Segment Open

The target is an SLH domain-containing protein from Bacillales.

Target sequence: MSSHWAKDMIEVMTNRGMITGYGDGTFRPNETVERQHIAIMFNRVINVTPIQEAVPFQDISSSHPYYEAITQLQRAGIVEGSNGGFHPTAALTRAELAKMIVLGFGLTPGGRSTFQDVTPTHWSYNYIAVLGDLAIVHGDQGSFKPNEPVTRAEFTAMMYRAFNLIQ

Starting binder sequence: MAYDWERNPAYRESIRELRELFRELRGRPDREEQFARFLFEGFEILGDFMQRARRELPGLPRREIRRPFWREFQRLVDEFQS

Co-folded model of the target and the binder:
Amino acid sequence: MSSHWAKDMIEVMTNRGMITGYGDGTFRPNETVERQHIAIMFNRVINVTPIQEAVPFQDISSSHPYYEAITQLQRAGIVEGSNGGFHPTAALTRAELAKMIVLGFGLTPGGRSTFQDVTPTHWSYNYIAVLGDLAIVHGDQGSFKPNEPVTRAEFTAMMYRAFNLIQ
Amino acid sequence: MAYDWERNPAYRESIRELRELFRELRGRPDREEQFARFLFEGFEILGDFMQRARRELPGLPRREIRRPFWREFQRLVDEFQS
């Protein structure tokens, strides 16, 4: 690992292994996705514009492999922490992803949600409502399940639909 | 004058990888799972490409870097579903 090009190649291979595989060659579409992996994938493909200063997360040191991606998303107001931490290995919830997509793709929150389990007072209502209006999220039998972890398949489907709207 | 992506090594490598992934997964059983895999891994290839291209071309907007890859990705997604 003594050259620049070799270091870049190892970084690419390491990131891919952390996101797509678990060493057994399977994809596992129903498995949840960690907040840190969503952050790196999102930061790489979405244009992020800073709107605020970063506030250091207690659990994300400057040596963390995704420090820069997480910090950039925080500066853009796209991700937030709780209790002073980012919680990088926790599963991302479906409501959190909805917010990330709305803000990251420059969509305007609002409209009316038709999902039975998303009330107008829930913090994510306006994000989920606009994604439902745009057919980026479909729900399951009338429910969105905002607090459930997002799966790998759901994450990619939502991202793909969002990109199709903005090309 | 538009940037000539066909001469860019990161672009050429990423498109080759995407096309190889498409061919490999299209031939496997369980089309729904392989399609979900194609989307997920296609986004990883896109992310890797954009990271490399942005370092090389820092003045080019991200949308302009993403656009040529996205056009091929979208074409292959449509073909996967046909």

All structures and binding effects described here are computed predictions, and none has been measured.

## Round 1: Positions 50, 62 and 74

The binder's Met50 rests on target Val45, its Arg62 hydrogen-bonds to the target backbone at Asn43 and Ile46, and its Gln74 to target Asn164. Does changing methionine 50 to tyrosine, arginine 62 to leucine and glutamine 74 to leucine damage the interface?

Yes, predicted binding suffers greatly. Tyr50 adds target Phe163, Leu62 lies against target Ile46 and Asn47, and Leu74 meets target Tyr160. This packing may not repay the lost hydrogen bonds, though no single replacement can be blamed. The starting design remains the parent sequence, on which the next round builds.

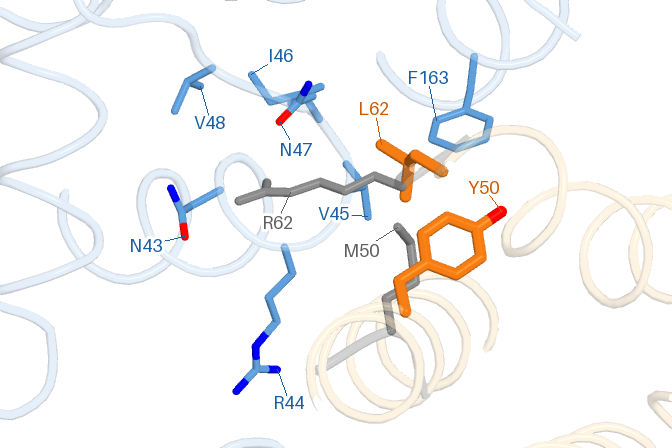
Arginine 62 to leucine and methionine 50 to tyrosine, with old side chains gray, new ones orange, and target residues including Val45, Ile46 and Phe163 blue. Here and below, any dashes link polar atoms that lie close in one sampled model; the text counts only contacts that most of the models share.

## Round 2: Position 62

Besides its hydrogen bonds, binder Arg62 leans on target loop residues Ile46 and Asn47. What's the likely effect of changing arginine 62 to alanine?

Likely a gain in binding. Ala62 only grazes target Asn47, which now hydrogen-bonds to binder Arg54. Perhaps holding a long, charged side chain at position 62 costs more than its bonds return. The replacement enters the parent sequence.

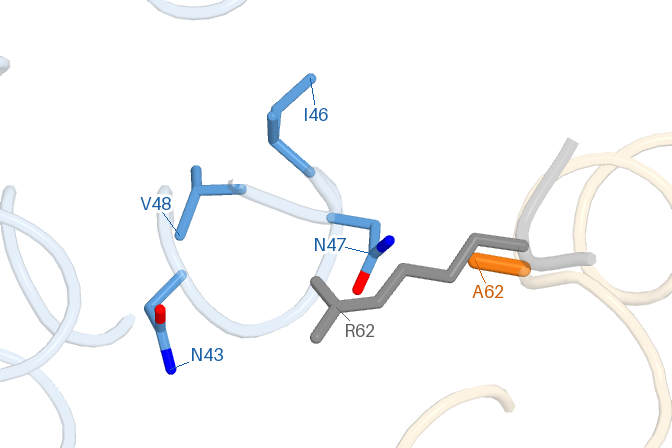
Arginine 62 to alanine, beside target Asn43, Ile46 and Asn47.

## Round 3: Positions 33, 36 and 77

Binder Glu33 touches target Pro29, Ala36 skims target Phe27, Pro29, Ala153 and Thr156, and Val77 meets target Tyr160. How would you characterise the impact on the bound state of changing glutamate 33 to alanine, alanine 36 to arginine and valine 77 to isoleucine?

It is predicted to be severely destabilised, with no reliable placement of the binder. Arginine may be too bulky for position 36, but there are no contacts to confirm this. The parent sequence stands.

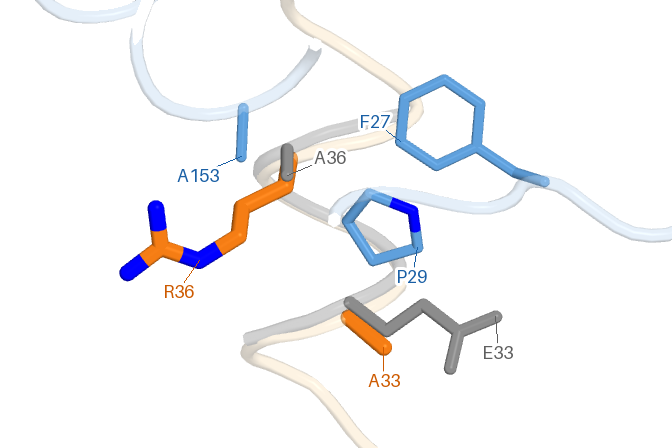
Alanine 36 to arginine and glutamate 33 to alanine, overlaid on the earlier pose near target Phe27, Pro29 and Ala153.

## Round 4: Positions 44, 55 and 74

Segment Closed
Segment Open

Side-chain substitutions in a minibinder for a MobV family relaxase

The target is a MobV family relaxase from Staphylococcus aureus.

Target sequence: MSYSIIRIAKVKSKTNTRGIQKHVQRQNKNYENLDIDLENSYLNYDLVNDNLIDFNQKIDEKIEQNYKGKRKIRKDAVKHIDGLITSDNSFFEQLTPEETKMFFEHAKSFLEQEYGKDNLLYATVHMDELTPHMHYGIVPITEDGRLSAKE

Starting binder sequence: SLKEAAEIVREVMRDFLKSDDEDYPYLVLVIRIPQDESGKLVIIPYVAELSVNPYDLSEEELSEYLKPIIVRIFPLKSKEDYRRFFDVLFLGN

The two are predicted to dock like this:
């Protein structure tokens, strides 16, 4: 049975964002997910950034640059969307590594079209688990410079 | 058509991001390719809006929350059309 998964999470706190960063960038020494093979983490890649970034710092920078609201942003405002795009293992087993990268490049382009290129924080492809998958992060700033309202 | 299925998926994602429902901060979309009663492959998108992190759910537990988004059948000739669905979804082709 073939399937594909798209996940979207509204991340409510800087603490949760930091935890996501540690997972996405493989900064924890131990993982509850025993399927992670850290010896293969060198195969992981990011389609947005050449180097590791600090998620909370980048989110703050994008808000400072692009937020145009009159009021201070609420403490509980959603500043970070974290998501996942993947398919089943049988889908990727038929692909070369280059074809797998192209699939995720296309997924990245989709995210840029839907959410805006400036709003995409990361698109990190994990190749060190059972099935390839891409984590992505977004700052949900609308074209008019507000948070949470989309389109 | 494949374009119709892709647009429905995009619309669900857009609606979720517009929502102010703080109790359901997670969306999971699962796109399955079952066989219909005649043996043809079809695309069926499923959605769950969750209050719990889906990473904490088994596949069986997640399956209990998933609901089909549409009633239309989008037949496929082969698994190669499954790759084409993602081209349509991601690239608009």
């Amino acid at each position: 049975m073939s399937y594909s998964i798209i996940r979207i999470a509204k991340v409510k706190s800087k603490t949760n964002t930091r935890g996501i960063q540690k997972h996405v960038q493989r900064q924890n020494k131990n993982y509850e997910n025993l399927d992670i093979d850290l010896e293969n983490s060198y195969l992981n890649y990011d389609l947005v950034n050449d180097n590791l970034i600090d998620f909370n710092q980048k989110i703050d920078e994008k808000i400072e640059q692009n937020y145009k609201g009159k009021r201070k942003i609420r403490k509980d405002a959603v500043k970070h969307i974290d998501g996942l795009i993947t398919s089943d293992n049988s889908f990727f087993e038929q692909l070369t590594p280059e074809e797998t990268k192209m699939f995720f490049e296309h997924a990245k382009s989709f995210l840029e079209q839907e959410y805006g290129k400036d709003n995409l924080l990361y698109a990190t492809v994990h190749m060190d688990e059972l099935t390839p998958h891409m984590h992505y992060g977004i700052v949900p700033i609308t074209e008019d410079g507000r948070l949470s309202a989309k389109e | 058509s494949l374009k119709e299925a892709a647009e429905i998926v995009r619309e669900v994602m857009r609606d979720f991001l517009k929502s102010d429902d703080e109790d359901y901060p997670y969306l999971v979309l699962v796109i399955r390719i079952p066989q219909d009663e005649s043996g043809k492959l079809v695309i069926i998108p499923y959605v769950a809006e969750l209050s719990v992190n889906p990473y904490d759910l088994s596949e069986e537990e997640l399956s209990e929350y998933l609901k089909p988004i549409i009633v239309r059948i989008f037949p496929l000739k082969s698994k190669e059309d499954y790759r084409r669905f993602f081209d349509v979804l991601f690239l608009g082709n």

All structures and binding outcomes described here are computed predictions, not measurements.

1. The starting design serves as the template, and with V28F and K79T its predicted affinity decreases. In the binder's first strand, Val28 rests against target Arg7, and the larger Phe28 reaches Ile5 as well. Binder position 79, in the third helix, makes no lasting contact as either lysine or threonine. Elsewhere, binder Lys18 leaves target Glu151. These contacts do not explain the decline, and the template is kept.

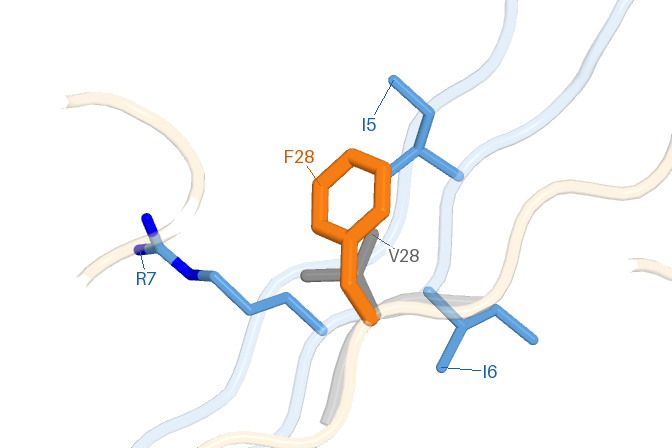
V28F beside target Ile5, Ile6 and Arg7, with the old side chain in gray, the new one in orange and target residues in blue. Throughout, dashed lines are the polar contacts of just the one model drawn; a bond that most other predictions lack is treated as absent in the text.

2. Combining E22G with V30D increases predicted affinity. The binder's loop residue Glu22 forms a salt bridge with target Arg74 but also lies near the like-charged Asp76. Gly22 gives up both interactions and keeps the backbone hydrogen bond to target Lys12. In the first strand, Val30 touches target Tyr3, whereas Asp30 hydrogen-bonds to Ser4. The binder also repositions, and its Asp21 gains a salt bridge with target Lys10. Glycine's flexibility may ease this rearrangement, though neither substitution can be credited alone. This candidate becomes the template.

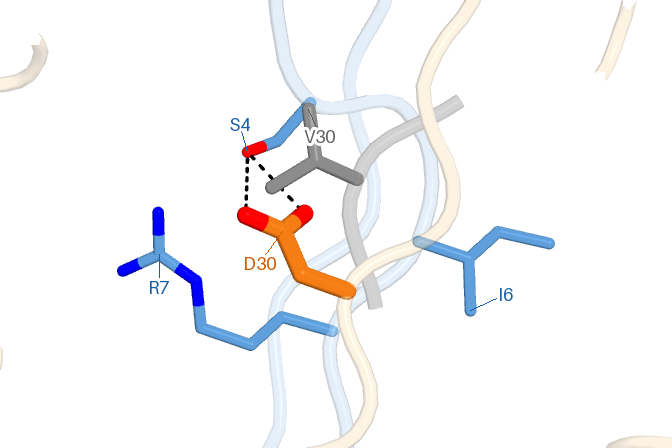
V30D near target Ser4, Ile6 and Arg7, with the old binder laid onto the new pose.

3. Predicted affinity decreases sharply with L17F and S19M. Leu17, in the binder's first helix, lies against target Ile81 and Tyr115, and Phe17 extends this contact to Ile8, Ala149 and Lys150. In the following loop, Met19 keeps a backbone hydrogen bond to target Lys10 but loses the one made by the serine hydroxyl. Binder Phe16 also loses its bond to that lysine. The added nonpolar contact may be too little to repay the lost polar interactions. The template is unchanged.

Segment Closed

Give back exactly the lines of the listing above that run from the line with "Alanine 36 to arginine and glutamate" to the line with "## Round 4: Positions 44, 55 and 74", inclusive.

Alanine 36 to arginine and glutamate 33 to alanine, overlaid on the earlier pose near target Phe27, Pro29 and Ala153.

## Round 4: Positions 44, 55 and 74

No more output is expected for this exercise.